## EXERCISE GOAL
Read the lines of the data below and retrieve those with "most".
Start of DATA FOR THIS EXERCISE
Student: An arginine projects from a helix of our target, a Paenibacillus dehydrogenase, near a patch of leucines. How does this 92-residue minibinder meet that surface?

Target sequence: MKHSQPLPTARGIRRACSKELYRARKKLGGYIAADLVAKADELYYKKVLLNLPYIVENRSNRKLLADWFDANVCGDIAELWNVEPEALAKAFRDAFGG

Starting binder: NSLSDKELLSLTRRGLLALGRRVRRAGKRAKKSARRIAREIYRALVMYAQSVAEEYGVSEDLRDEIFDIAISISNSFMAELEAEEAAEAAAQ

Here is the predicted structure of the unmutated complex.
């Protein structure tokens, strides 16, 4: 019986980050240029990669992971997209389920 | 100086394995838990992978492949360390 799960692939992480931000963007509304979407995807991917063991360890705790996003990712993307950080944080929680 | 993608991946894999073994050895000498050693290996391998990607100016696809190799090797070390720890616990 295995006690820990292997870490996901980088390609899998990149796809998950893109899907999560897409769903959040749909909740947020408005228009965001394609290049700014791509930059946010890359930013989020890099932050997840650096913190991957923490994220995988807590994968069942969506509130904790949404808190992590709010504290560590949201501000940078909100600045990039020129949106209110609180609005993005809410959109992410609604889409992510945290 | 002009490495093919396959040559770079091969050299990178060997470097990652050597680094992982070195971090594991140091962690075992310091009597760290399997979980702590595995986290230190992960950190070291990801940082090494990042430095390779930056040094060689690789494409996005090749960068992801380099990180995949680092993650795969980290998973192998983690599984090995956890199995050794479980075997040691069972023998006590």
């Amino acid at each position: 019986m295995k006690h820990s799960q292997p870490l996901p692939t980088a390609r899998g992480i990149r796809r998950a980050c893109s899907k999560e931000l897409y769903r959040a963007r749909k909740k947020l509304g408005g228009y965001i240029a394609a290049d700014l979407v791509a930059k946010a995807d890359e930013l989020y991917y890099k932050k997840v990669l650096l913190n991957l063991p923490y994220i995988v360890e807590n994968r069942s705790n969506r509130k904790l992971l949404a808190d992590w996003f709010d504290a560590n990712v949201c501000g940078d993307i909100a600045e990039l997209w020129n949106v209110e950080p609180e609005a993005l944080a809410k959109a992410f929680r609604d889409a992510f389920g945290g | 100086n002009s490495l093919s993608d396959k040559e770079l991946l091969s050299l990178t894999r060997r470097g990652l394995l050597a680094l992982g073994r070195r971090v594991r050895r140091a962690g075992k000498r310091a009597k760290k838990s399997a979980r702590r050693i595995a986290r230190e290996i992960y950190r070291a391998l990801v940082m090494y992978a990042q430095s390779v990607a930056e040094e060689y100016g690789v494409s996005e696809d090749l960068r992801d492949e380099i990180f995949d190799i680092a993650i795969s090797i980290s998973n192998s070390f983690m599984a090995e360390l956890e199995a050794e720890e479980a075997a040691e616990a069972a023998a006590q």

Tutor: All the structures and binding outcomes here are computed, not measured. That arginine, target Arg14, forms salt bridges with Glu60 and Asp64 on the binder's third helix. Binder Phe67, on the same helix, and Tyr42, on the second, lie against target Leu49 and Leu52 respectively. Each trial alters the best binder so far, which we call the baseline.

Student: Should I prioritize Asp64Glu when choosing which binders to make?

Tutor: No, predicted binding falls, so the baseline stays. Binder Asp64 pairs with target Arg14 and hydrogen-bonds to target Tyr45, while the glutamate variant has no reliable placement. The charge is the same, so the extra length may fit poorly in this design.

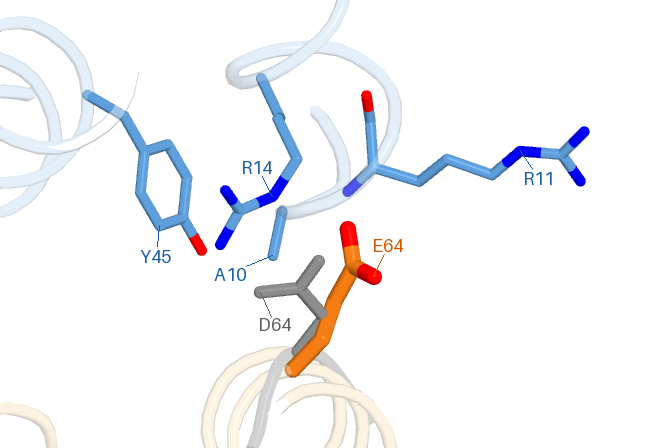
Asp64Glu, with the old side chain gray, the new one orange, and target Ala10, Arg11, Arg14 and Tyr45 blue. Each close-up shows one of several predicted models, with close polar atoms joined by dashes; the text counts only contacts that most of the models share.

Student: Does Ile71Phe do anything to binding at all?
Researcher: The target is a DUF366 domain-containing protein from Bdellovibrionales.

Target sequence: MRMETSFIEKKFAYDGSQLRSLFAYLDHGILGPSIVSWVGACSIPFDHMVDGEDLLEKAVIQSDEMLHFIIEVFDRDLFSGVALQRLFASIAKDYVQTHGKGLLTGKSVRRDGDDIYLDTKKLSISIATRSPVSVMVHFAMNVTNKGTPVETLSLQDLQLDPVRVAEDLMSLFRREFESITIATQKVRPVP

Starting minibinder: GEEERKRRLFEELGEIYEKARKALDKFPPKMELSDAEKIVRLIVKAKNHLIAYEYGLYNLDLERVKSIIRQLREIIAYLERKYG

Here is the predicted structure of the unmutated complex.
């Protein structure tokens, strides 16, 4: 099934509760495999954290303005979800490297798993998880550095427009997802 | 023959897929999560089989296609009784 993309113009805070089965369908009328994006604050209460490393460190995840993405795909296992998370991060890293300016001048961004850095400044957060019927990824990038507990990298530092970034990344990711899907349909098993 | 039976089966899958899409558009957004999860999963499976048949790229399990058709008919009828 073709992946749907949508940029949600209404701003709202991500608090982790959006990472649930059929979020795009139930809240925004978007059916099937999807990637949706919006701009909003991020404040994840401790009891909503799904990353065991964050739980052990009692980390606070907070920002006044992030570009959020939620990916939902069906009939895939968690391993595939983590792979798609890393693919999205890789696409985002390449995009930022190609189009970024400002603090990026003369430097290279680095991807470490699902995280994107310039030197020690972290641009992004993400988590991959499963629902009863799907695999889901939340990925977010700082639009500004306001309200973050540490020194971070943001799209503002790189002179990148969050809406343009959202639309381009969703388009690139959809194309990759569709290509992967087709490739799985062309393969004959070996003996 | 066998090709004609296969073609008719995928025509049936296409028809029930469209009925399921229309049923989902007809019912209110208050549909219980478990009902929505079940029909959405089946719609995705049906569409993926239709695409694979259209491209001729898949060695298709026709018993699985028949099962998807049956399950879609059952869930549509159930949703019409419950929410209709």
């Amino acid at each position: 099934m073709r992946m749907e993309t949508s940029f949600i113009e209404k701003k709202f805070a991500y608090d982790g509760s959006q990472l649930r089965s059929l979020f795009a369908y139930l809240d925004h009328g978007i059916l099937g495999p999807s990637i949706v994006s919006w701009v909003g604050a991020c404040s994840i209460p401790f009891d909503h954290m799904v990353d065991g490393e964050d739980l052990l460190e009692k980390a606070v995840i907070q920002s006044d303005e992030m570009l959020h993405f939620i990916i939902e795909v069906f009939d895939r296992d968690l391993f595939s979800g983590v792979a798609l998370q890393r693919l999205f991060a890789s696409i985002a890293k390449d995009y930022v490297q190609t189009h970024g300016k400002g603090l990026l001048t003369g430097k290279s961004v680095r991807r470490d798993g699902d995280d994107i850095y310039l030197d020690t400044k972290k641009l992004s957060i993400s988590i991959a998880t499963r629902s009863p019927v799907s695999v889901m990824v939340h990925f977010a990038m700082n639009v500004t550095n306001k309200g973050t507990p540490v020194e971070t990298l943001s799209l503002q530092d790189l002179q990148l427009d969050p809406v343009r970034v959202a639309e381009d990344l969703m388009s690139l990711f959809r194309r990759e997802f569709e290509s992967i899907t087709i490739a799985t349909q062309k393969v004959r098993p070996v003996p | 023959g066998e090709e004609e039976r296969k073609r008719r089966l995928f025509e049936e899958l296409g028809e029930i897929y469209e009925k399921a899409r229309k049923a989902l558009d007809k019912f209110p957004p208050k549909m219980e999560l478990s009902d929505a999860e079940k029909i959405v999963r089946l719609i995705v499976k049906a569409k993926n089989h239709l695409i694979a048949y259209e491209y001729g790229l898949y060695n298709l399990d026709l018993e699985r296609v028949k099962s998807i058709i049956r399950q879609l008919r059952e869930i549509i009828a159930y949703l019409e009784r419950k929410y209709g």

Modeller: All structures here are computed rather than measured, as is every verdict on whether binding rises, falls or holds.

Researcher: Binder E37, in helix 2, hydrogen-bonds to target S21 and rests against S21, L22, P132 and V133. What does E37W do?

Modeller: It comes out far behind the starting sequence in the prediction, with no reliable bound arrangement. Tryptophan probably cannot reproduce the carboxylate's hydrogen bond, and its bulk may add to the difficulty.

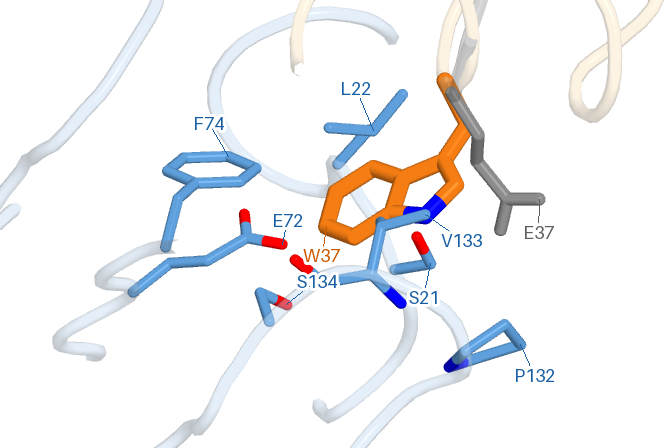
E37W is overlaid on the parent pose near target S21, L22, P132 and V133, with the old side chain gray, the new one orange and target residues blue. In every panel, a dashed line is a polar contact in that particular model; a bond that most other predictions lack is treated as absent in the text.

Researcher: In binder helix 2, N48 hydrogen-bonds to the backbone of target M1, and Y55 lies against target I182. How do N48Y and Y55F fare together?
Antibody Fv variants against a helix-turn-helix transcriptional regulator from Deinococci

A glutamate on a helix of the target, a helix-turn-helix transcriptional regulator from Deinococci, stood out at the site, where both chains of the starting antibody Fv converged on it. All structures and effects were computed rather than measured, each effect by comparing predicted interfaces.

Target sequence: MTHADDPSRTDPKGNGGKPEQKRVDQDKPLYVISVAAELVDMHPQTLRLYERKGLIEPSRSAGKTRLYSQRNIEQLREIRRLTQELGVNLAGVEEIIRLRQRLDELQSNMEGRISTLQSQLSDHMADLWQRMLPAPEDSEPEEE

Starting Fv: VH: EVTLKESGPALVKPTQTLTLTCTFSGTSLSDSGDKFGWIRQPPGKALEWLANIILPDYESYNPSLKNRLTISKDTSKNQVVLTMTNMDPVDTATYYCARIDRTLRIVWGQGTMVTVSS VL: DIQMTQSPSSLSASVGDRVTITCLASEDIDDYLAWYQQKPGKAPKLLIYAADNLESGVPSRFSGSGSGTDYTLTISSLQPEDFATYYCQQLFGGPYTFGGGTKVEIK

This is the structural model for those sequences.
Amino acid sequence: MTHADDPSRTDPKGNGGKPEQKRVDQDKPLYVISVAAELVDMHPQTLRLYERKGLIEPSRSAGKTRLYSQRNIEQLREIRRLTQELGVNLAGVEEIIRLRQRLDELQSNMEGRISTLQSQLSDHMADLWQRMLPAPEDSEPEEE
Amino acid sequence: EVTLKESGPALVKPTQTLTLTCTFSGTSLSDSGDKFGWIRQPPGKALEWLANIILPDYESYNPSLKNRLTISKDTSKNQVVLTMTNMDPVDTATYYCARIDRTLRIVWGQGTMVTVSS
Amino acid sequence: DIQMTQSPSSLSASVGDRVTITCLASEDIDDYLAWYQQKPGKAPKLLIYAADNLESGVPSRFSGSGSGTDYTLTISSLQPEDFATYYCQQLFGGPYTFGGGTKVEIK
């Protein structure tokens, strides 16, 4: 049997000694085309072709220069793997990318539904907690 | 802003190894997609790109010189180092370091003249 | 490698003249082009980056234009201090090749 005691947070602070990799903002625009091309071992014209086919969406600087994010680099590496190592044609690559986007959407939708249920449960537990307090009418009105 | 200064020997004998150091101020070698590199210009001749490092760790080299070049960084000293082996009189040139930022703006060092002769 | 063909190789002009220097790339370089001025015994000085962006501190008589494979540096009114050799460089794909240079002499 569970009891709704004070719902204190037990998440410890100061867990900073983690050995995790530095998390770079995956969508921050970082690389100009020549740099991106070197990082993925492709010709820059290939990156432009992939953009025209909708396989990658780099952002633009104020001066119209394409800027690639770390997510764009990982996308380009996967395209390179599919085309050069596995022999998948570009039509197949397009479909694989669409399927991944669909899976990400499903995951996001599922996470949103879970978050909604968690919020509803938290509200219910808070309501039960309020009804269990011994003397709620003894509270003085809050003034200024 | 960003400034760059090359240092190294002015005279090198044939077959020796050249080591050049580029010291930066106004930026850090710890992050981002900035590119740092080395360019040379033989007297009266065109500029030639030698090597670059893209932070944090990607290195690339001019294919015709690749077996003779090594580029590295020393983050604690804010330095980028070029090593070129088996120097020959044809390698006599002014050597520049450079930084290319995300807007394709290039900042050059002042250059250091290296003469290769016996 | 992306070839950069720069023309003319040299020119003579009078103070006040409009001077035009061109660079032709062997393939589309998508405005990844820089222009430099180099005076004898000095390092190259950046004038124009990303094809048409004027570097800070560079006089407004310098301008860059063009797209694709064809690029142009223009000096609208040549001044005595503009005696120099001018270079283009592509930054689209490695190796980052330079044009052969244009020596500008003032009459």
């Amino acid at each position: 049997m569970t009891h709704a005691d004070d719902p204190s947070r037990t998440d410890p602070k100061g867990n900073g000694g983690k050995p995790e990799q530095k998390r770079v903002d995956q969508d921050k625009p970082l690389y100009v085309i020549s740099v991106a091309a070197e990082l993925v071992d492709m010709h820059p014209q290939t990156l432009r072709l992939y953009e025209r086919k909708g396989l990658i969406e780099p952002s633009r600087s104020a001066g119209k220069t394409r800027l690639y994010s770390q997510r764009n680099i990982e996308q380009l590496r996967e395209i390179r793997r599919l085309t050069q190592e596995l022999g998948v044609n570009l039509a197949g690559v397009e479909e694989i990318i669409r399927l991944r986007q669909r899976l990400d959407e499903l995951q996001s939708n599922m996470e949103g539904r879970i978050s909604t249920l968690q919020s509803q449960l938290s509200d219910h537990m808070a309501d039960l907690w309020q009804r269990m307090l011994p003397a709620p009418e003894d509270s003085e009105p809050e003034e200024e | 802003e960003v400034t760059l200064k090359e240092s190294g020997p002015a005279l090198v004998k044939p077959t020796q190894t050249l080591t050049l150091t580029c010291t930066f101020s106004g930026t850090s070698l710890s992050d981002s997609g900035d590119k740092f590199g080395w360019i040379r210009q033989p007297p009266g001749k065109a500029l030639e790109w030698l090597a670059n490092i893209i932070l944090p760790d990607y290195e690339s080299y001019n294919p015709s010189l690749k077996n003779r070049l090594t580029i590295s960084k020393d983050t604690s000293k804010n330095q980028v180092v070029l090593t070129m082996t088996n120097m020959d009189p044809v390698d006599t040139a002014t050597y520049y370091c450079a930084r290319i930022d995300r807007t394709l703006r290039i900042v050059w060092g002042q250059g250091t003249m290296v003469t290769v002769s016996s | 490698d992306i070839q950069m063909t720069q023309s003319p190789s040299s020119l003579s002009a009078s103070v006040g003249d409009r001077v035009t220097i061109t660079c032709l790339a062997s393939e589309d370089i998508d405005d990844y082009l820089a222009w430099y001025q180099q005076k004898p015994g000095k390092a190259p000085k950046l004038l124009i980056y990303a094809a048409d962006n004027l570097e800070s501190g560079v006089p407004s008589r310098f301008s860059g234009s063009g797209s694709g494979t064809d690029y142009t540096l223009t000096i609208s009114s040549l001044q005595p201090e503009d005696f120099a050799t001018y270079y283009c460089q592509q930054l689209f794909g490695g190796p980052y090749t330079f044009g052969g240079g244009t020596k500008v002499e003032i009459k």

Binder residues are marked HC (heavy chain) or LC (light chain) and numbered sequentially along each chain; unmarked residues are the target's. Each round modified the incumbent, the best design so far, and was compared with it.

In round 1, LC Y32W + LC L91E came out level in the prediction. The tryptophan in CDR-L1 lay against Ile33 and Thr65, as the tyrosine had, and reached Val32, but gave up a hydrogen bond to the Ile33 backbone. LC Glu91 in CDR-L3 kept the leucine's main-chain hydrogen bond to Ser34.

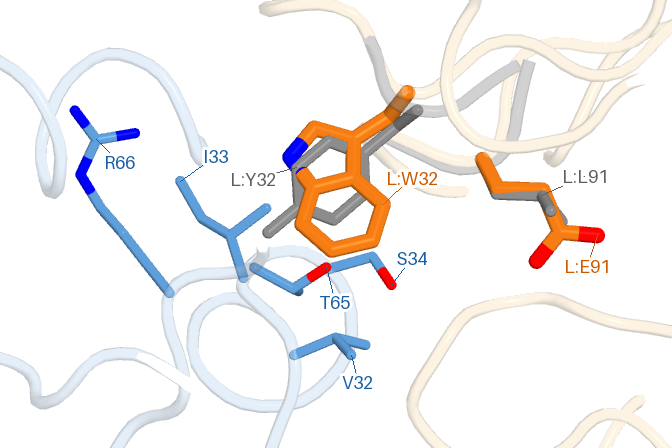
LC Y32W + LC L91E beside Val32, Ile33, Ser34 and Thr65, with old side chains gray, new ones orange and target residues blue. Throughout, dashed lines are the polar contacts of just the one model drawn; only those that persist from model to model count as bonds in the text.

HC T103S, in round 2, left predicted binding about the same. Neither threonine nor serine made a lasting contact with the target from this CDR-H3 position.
End of DATA FOR THIS EXERCISE
## SOLUTION
Asp64Glu, with the old side chain gray, the new one orange, and target Ala10, Arg11, Arg14 and Tyr45 blue. Each close-up shows one of several predicted models, with close polar atoms joined by dashes; the text counts only contacts that most of the models share.
E37W is overlaid on the parent pose near target S21, L22, P132 and V133, with the old side chain gray, the new one orange and target residues blue. In every panel, a dashed line is a polar contact in that particular model; a bond that most other predictions lack is treated as absent in the text.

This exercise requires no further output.